Monday, May 31, 2010

A step forward

So, I did what I wanted to to do, I made an appointment to the fertility clinic.  I have to say It wasn't all that bad, I guess, after actually getting enough nerve to call the clinic to make the appointment.  I am thinking it will get easier as we go.   So my first appointment to the fertility clinic is on July 23rd.  Yeah, I know that is a month away, but with my optimism maybe we will get knocked up before then.  The only thing is Dale has to go with me to the first appointment, and well, at the first appoint they learn you how to count your cycles, that is a totally embarrassing subject to discuss, I really am not comfortable sharing that information with anyone including him.  I personally don't think he even want to know that information about me, after all this our relationship will get even better than what we have now.  It is going to be an exciting process.  He knows when my friend visits, because I am just a little bit cranky because of all the extra hormones running through my body.  It is just an uncomfortable topic to begin with.  I will have to get over my self and move on because if I don't, it will be a long dreadful process ahead of me.  Am I the only woman that feels this way  or  am I just an ordinary gal?  I just hope everything falls into place and next year around this time I am posting ultrasound pictures of the lil turtle.  And a new chapter of my life will begin!!

Friday, May 28, 2010

Another month and no results

So, yes, it has been another month and yep, I am not pregnant.  Just when you think you are your friend comes knocking at your front door.  We have tried but, it is not happening.  We can keep trying, I keep telling myself.  We can keep trying, for its fun trying, right?  But come on already I am 32 and aging.
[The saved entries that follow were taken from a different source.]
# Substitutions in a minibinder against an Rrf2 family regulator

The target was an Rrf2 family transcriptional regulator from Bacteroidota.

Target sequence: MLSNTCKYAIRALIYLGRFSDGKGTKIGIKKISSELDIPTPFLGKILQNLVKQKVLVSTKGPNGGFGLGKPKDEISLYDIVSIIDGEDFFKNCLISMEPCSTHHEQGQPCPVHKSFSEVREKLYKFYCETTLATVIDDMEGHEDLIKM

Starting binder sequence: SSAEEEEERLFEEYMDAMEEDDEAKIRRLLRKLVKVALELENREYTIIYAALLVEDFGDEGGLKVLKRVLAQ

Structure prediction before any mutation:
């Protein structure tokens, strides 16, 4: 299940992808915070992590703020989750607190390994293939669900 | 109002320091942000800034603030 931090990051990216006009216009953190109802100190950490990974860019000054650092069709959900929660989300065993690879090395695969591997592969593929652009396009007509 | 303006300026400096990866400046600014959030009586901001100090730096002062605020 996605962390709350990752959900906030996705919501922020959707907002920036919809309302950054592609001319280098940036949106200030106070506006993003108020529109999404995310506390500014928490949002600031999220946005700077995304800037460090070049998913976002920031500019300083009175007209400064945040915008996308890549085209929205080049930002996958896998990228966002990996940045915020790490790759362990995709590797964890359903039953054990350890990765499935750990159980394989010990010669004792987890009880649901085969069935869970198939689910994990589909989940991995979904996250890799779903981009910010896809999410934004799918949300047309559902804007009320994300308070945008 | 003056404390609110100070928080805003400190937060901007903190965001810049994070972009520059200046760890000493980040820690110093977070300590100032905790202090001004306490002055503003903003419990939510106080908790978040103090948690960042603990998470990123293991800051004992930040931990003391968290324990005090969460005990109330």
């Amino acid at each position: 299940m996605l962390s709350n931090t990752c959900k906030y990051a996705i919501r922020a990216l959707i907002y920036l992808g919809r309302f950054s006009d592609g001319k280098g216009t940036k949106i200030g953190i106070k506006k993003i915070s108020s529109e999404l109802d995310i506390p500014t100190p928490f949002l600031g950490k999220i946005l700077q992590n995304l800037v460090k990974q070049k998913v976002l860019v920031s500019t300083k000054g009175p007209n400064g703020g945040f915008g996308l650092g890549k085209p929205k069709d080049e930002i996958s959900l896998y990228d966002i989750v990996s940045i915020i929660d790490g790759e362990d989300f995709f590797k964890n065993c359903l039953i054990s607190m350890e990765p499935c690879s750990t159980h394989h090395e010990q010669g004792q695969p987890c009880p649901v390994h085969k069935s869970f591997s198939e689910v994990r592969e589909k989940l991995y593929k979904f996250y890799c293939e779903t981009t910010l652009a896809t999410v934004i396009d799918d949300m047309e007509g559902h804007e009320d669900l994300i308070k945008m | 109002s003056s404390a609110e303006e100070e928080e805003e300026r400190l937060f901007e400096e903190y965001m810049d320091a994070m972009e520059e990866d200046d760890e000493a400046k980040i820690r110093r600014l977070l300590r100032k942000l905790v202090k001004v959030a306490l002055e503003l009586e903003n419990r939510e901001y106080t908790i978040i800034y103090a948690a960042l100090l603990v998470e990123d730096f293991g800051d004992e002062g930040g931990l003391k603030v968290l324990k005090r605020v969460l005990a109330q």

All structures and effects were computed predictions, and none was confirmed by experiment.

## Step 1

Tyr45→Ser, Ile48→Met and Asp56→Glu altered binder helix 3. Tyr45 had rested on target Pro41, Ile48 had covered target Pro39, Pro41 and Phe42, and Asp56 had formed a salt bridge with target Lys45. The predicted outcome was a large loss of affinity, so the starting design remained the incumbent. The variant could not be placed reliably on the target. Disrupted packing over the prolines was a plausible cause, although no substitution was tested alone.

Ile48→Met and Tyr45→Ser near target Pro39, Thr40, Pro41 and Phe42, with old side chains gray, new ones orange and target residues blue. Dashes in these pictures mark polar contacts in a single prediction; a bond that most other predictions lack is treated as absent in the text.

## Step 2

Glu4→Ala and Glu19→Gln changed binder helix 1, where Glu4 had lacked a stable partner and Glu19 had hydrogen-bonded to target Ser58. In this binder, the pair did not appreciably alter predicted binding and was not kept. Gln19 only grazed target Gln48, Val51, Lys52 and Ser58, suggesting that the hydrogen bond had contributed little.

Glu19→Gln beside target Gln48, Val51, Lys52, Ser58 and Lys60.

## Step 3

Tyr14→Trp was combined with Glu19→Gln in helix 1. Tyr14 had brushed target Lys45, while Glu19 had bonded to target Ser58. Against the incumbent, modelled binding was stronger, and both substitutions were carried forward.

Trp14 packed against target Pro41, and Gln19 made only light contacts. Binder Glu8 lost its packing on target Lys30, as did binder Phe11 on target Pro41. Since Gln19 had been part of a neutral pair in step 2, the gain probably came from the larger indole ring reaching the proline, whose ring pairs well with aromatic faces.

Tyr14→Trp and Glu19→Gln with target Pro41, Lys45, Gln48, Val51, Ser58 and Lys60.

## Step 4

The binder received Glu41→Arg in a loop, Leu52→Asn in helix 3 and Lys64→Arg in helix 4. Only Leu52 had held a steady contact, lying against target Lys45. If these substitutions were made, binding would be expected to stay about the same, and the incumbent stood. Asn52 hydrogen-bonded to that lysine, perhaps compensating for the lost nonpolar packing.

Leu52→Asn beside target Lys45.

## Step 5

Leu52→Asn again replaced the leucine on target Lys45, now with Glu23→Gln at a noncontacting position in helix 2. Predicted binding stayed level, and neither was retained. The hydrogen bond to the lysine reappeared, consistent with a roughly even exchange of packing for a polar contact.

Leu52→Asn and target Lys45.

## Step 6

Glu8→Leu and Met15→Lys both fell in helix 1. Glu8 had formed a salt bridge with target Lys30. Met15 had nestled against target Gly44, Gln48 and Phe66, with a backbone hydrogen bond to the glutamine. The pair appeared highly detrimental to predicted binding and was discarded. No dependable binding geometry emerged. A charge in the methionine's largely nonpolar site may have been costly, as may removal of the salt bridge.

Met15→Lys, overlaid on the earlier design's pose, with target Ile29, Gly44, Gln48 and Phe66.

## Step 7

Not much left under this hood.  I guess age really isn't all that big of a deal but I am almost out of the childbearing ages.  I personally don't want to be a 50 year old lady with a new born, that would just be devastating.
I have had many thoughts this week about foster family or adoption or even maybe going to a fertility clinic.
I guess, I will need to make an appointment for the fertility clinic.  We have a fertility clinic here in Stevens Point, Wisconsin, at the hospital.  I just have to get the courage to make an appointment and get something found out about what is going on.  I  guess I just feel a little embarrassed.  How come my sisters all have 2-5 children with no worries in the world.  Why does it have to come down to me with all the problems.  Yes, I know I have a thyroid problem, inherited it from my mother, and heart problems inherited from my dad.  Thanks mom and dad for the inheritance.  But, seriously, can those two things make you not become pregnant?  I am a nurse, but I am not good at this whole child bearing subject.  I was never an OB nurse, or will I ever be.  Its not that I do not like children, because truthfully, I love kids.  I love playing with them, and they can be fun.  I know it is not all fun and games there will be sacrifices and issues that arise, but dang I am ready for the challenge already.  Seriously, it should be a normal process that everyone gets to experience if they choose to.  For a while Dale and I just wanted to be him and I, but now, I just want more.  It is not that Dale and I aren't complete just being him and I, because dang we are so complete it is crazy.
Why does pregnancy have to be so hard? I have no idea, why life has to take on challenges.  Don't get me wrong, I am so blessed,  life is challenging and that I have a great life with an amazing man.  I know life can take its ups and downs, but why when we feel we want something so bad, we are not strong enough to achieve it. I pray to God while in church on Sunday but, sometimes I feel he is not listening.  I feel he has something else in store for Dale and I.  I just wished I knew what it was.  Am I having the right feelings about this whole ordeal, or am I just going crazy.